A leading expert in wireless backscatter communication, Ganesan has done pioneering work in making this technology practical for wearable systems and the Internet of Things (IoT). His work was among the earliest to demonstrate the feasibility of continuous communication from wearables to mobile phones at microwatts of power using backscatter communication. In addition to publications at top conferences, this body of work has led to four awarded US patents.
Ganesan has performed seminal research in detecting and preventing addictive behavior--including smoking, substance use, and alcoholism--by providing real-time insights into the circumstances under which individuals relapse, thereby enabling the development of more effective "just-in-time" treatment plans. He has developed some of the earliest real-time detectors for cocaine and opioid use, as well as drug craving, and some of the earliest wearables for detecting smoking behavior. Ganesan has also developed wearable platforms for monitoring sleep, neurological disease progression, fatigue, and pain for older adults. He developed a patented ultra-low power wearable eye tracker using sparsity-based sampling to reduce power by two orders of magnitude over the state-of-the-art, and has recently helped develop a new generation of wearables that adapts loose-fitting and comfortable cotton garments into smart sleepwear that can measure physiological parameters and fine-grained sleep metrics for elderly patients.

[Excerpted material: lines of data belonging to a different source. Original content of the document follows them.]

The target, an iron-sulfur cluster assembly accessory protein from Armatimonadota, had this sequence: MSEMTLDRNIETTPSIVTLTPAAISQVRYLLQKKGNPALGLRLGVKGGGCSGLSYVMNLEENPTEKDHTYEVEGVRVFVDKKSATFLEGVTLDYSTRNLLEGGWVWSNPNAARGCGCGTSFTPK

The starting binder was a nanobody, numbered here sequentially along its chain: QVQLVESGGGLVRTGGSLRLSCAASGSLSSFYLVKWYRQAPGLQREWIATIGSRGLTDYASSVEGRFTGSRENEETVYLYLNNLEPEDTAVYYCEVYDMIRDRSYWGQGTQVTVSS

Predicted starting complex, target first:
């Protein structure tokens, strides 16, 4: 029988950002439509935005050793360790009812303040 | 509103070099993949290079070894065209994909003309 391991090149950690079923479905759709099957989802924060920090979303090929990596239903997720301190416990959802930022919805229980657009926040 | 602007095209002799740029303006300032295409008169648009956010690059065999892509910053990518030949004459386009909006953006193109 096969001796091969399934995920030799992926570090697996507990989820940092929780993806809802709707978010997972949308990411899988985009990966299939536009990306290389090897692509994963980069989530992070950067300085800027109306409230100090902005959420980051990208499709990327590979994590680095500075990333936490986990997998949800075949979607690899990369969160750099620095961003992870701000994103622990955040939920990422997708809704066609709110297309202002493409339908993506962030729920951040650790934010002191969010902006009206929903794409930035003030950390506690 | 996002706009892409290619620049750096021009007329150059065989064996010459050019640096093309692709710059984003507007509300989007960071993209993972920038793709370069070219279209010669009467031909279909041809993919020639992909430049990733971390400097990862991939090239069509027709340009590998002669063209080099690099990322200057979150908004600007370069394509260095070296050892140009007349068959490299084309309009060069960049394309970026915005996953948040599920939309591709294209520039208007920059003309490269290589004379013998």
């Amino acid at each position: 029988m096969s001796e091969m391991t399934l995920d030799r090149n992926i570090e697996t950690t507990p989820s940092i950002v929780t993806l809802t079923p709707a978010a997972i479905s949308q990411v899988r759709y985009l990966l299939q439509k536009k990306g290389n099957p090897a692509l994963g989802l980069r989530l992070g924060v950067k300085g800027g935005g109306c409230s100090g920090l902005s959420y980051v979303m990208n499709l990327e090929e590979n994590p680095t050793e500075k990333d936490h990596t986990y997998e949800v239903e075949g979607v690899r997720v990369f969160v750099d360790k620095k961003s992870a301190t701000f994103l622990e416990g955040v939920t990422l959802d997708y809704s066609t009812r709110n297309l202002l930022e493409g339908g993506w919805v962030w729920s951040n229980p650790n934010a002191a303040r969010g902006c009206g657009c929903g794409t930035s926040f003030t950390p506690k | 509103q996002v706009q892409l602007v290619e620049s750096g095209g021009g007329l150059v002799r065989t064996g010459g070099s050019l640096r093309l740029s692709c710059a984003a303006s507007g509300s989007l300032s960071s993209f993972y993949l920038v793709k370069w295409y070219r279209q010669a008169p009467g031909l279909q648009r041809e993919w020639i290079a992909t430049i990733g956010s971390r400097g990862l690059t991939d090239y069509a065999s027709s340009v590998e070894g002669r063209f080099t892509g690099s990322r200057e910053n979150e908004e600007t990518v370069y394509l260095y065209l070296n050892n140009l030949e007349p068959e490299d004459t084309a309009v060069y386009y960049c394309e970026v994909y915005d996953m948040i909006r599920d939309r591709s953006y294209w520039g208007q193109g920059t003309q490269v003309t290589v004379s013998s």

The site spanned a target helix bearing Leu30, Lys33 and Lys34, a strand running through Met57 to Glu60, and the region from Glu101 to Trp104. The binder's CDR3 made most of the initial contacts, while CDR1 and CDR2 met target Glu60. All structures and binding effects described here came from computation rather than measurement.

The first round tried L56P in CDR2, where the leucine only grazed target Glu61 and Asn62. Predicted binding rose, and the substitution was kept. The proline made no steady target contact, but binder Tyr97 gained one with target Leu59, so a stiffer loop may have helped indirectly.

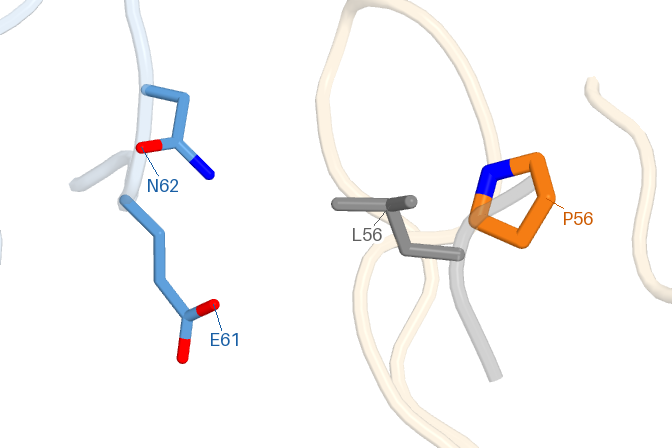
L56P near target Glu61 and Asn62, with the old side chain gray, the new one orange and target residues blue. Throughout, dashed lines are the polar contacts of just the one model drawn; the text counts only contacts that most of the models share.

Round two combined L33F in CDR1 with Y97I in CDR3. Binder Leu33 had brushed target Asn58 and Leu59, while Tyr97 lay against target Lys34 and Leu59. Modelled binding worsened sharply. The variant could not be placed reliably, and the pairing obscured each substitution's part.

Ganesan recently created the Massachusetts AI & Technology Center for Connected Care in Aging and Alzheimer's Disease, a multidisciplinary initiative advancing the use of artificial intelligence and mobile technology for aging and Alzheimer's research that has received $20 million in funding from the National Institute of Aging. He directs the Center for Personalized Health Monitoring (CPHM) at UMass Amherst's Institute for Applied Life Sciences, an interdisciplinary research, training, technology development, and human validation center established with funding from the Commonwealth of Massachusetts. He is a co-leader of the MOSAIC research group at UMass Amherst, which conducts research on sensor systems, networking, and data analytics for health and behavior modeling with a focus on solving real-world problems.
Ganesan was named an ACM Distinguished Scientist in 2019, and was also selected as a Chair of Excellence by the University Carlos III of Madrid the same year. He was granted an NSF CAREER award in 2005, an IBM Faculty Partnership award in 2008, Google Research Awards in 2010 and 2017, and a Massachusetts Technology Transfer Center Award in 2017. At UMass Amherst, he was named a Chancellor's New Faculty Fellow in 2008 and a Lilly Teaching Fellow in 2009. He has received best paper awards and award nominations from ACM CHI, ACM MobiSys, ACM Mobicom, ACM Ubicomp, ACM Multimedia and IEEE SECON. Ganesan joined the computer science faculty of UMass Amherst in 2004 and received his doctorate in computer science from the University of California, Los Angeles in 2004, and his bachelor's degree from the Indian Institute of Technology, Madras in 1998.